*** Opening of Source data ***

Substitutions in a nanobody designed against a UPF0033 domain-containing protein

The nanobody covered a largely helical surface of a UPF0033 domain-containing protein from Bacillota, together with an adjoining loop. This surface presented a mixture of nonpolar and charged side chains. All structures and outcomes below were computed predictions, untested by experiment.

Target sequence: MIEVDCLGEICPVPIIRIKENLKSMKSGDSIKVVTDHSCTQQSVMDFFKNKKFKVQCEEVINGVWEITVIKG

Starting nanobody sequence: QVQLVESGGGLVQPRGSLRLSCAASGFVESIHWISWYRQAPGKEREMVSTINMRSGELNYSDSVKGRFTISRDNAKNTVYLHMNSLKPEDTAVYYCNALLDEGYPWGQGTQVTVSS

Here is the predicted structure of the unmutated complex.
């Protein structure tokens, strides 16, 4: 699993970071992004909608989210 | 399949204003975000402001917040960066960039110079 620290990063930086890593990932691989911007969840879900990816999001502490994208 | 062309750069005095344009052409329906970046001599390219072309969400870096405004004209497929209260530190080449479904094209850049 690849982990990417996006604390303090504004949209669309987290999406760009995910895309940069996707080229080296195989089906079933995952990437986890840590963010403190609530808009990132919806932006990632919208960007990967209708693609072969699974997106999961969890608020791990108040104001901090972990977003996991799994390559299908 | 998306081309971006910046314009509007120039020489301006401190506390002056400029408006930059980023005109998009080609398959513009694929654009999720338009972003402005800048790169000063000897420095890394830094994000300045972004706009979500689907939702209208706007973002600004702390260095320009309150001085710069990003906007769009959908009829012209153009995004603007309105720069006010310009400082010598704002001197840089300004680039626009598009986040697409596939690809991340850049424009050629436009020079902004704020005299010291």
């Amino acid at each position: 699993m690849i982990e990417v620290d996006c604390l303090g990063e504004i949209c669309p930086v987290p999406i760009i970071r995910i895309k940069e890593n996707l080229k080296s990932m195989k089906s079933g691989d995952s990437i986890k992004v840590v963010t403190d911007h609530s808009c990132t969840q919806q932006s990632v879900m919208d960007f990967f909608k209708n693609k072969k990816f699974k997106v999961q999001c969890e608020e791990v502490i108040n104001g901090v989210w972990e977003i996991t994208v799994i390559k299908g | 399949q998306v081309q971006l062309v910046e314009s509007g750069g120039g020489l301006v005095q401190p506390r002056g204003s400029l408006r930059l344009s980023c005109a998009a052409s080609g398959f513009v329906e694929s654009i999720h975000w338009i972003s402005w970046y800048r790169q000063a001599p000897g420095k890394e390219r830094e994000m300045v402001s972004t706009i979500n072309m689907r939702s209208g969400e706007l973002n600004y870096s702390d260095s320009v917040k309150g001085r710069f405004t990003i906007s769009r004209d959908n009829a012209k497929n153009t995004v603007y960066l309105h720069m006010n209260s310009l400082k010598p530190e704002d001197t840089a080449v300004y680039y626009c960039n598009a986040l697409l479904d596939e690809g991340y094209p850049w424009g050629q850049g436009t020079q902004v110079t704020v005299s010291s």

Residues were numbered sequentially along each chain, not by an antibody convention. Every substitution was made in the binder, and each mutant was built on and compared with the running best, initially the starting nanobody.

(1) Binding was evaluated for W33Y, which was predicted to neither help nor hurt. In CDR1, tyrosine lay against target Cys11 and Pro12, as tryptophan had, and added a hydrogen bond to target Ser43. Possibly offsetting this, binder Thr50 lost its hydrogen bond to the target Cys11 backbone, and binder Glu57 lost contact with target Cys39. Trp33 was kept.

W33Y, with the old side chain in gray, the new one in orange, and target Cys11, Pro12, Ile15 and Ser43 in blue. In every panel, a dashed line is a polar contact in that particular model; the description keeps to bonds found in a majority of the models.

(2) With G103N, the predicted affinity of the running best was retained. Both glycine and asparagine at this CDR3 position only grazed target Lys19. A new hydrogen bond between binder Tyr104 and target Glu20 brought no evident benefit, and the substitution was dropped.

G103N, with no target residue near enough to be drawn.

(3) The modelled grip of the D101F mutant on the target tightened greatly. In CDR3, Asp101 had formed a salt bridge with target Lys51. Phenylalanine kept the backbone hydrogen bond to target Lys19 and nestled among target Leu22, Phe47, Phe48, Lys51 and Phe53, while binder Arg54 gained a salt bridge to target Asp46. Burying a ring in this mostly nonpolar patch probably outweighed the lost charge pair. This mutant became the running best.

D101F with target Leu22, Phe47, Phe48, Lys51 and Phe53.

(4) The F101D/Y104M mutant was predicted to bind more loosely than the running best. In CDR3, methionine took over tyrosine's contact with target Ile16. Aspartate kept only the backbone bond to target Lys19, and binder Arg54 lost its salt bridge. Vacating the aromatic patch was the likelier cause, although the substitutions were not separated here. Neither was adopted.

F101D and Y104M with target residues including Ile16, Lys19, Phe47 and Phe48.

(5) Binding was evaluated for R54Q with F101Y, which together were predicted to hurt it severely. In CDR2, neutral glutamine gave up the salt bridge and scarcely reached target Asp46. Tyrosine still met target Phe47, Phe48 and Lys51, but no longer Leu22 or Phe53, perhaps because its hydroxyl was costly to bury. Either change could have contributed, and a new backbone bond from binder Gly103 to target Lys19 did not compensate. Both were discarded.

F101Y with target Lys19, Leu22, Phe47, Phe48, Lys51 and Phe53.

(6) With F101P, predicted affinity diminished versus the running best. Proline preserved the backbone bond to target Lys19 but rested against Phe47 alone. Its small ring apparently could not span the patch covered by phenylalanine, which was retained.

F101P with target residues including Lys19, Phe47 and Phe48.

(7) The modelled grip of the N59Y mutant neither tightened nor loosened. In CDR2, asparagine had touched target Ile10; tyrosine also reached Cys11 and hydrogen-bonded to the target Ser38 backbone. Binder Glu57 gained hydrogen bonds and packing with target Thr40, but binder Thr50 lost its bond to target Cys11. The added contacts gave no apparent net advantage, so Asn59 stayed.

*** Close of Source data ***

◆ **Assignment**: Write out the material above exactly, please, from its first line up to and including the line where "structure tokens, strides" appears, and stop there.

◆ **Written response**:
Substitutions in a nanobody designed against a UPF0033 domain-containing protein

The nanobody covered a largely helical surface of a UPF0033 domain-containing protein from Bacillota, together with an adjoining loop. This surface presented a mixture of nonpolar and charged side chains. All structures and outcomes below were computed predictions, untested by experiment.

Target sequence: MIEVDCLGEICPVPIIRIKENLKSMKSGDSIKVVTDHSCTQQSVMDFFKNKKFKVQCEEVINGVWEITVIKG

Starting nanobody sequence: QVQLVESGGGLVQPRGSLRLSCAASGFVESIHWISWYRQAPGKEREMVSTINMRSGELNYSDSVKGRFTISRDNAKNTVYLHMNSLKPEDTAVYYCNALLDEGYPWGQGTQVTVSS

Here is the predicted structure of the unmutated complex.
């Protein structure tokens, strides 16, 4: 699993970071992004909608989210 | 399949204003975000402001917040960066960039110079 620290990063930086890593990932691989911007969840879900990816999001502490994208 | 062309750069005095344009052409329906970046001599390219072309969400870096405004004209497929209260530190080449479904094209850049 690849982990990417996006604390303090504004949209669309987290999406760009995910895309940069996707080229080296195989089906079933995952990437986890840590963010403190609530808009990132919806932006990632919208960007990967209708693609072969699974997106999961969890608020791990108040104001901090972990977003996991799994390559299908 | 998306081309971006910046314009509007120039020489301006401190506390002056400029408006930059980023005109998009080609398959513009694929654009999720338009972003402005800048790169000063000897420095890394830094994000300045972004706009979500689907939702209208706007973002600004702390260095320009309150001085710069990003906007769009959908009829012209153009995004603007309105720069006010310009400082010598704002001197840089300004680039626009598009986040697409596939690809991340850049424009050629436009020079902004704020005299010291």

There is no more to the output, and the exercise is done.